> _TASK DETAILS_: The lines to copy are those holding the string "shown" in the entries below.
[[ RECORD EXCERPTS, beginning ]]
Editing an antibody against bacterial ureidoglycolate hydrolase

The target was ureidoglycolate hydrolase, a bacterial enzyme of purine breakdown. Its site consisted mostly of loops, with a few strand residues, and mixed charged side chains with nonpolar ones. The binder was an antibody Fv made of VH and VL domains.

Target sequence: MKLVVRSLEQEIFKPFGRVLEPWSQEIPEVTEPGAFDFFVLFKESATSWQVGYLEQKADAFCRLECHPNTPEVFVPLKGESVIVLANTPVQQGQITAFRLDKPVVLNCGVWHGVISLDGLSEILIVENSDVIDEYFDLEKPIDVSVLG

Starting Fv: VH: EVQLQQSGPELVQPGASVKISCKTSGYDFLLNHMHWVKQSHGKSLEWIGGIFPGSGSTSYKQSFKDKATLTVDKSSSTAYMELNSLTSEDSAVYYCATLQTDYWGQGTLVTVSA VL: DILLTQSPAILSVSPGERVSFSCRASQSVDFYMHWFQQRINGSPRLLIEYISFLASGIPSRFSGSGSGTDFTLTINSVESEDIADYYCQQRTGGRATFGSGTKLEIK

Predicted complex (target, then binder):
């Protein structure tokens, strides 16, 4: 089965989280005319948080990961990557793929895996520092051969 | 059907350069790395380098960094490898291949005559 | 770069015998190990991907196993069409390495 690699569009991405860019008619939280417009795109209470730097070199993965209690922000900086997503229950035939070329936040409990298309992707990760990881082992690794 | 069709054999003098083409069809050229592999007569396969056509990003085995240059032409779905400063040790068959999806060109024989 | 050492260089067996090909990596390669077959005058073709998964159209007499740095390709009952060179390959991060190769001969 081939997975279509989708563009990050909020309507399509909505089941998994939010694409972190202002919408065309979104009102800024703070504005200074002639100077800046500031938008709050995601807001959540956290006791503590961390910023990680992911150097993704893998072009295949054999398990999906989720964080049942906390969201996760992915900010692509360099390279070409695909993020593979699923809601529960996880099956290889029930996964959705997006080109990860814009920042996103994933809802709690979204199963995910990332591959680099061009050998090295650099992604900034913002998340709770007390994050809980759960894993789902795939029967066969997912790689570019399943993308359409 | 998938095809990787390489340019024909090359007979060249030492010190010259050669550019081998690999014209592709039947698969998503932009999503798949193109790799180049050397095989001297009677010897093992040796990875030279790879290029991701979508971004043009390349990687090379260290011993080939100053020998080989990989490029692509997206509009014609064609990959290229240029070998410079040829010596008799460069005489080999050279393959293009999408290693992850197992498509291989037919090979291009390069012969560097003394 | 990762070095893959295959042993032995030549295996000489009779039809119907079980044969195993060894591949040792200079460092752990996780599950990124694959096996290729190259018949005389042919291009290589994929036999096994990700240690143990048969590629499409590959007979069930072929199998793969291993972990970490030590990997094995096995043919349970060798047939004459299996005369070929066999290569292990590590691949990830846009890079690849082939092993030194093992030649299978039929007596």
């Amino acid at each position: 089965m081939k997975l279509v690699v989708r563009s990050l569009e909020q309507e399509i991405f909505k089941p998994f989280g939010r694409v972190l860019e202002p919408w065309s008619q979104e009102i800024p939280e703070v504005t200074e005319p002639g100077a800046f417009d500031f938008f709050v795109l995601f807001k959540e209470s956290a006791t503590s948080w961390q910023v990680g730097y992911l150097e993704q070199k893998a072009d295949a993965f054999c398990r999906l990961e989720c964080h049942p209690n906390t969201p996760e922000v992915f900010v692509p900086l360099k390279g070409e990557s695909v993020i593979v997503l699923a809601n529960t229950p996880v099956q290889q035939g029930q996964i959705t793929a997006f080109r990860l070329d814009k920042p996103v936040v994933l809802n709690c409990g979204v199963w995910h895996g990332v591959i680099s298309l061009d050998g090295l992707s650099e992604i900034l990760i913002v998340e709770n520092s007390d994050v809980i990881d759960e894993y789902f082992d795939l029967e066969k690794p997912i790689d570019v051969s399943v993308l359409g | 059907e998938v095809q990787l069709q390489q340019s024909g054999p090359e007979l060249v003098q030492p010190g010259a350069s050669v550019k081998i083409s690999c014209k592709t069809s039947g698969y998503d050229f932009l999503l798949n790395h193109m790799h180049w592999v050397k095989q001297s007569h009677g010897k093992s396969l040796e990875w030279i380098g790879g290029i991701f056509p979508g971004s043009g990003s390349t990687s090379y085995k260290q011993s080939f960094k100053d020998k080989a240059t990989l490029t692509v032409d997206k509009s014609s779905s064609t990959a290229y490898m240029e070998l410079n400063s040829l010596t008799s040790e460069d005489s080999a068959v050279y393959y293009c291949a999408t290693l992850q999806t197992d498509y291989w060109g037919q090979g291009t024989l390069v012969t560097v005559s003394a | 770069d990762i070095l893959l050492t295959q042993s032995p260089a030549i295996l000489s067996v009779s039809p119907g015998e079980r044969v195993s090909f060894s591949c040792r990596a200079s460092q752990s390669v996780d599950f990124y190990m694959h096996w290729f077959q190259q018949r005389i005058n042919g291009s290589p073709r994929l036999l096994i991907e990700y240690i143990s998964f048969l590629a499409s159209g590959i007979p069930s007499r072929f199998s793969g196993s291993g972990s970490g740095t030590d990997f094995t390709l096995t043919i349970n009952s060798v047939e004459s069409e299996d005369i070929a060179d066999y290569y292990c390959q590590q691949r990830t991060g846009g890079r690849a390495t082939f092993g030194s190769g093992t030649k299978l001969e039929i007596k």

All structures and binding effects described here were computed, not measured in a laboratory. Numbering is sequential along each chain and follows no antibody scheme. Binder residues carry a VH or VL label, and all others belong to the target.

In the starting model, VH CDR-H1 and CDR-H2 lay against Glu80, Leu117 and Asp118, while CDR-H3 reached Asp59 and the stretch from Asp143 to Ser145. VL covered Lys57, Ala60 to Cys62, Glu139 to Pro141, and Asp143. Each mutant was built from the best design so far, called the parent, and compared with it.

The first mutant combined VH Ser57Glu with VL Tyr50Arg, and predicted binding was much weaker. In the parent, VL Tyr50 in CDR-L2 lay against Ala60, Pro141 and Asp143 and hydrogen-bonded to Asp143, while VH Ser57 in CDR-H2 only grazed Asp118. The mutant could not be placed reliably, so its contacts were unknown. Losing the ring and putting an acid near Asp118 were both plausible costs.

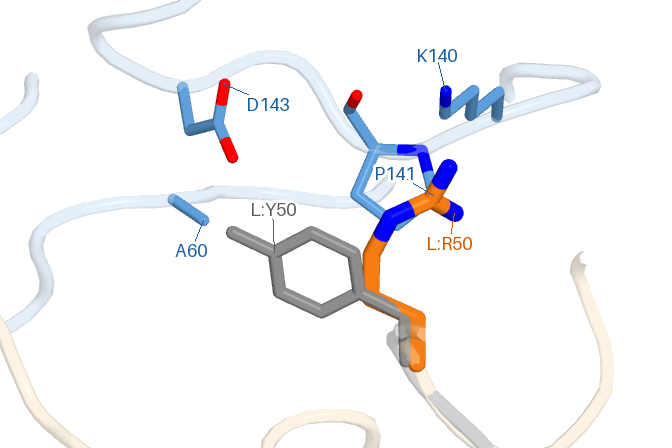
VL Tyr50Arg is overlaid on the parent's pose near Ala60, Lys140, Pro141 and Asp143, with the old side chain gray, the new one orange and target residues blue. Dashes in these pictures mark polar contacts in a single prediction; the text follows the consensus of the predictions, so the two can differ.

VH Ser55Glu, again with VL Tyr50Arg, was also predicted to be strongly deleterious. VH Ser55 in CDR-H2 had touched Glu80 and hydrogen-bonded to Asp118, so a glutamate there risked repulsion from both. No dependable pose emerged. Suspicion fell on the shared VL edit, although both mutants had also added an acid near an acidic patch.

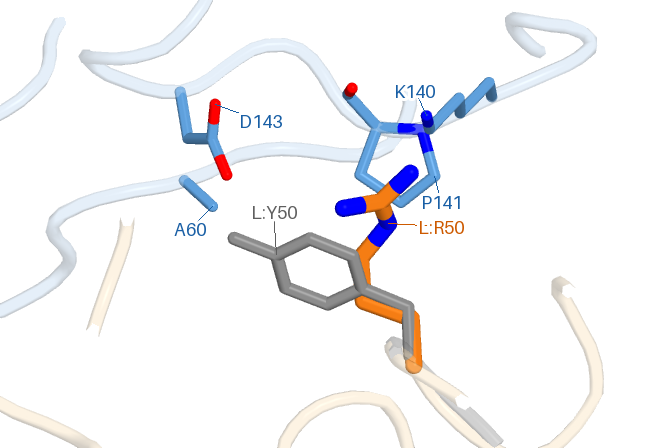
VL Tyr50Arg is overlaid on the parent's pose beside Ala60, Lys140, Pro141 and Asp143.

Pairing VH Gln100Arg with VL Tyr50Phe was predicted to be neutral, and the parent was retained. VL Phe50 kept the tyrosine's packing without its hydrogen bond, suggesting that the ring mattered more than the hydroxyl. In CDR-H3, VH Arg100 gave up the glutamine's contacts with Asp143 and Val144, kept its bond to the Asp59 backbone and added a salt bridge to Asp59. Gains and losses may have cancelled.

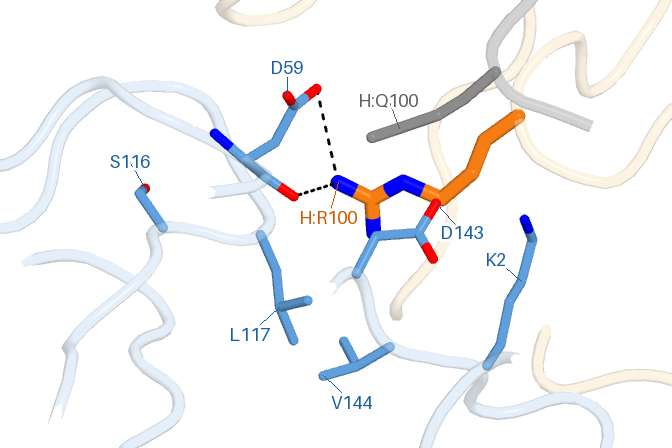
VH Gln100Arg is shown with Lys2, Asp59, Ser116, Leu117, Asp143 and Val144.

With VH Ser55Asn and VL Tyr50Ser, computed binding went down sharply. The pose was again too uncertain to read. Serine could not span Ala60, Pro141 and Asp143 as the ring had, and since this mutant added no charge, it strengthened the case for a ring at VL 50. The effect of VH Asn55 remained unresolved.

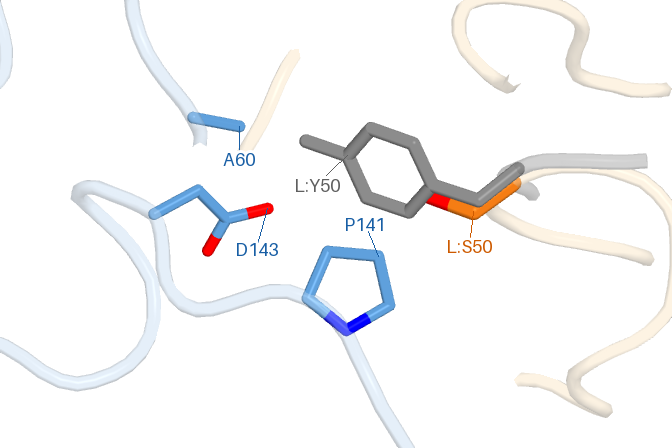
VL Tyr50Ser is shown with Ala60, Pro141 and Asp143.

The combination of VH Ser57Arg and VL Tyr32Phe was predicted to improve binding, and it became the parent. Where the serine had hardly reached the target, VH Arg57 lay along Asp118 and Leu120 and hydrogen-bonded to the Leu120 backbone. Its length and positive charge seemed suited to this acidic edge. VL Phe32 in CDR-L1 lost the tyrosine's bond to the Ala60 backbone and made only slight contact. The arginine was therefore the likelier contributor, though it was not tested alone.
[[ RECORD EXCERPTS, end ]]
> _RESPONSE_:
VH Gln100Arg is shown with Lys2, Asp59, Ser116, Leu117, Asp143 and Val144.
VL Tyr50Ser is shown with Ala60, Pro141 and Asp143.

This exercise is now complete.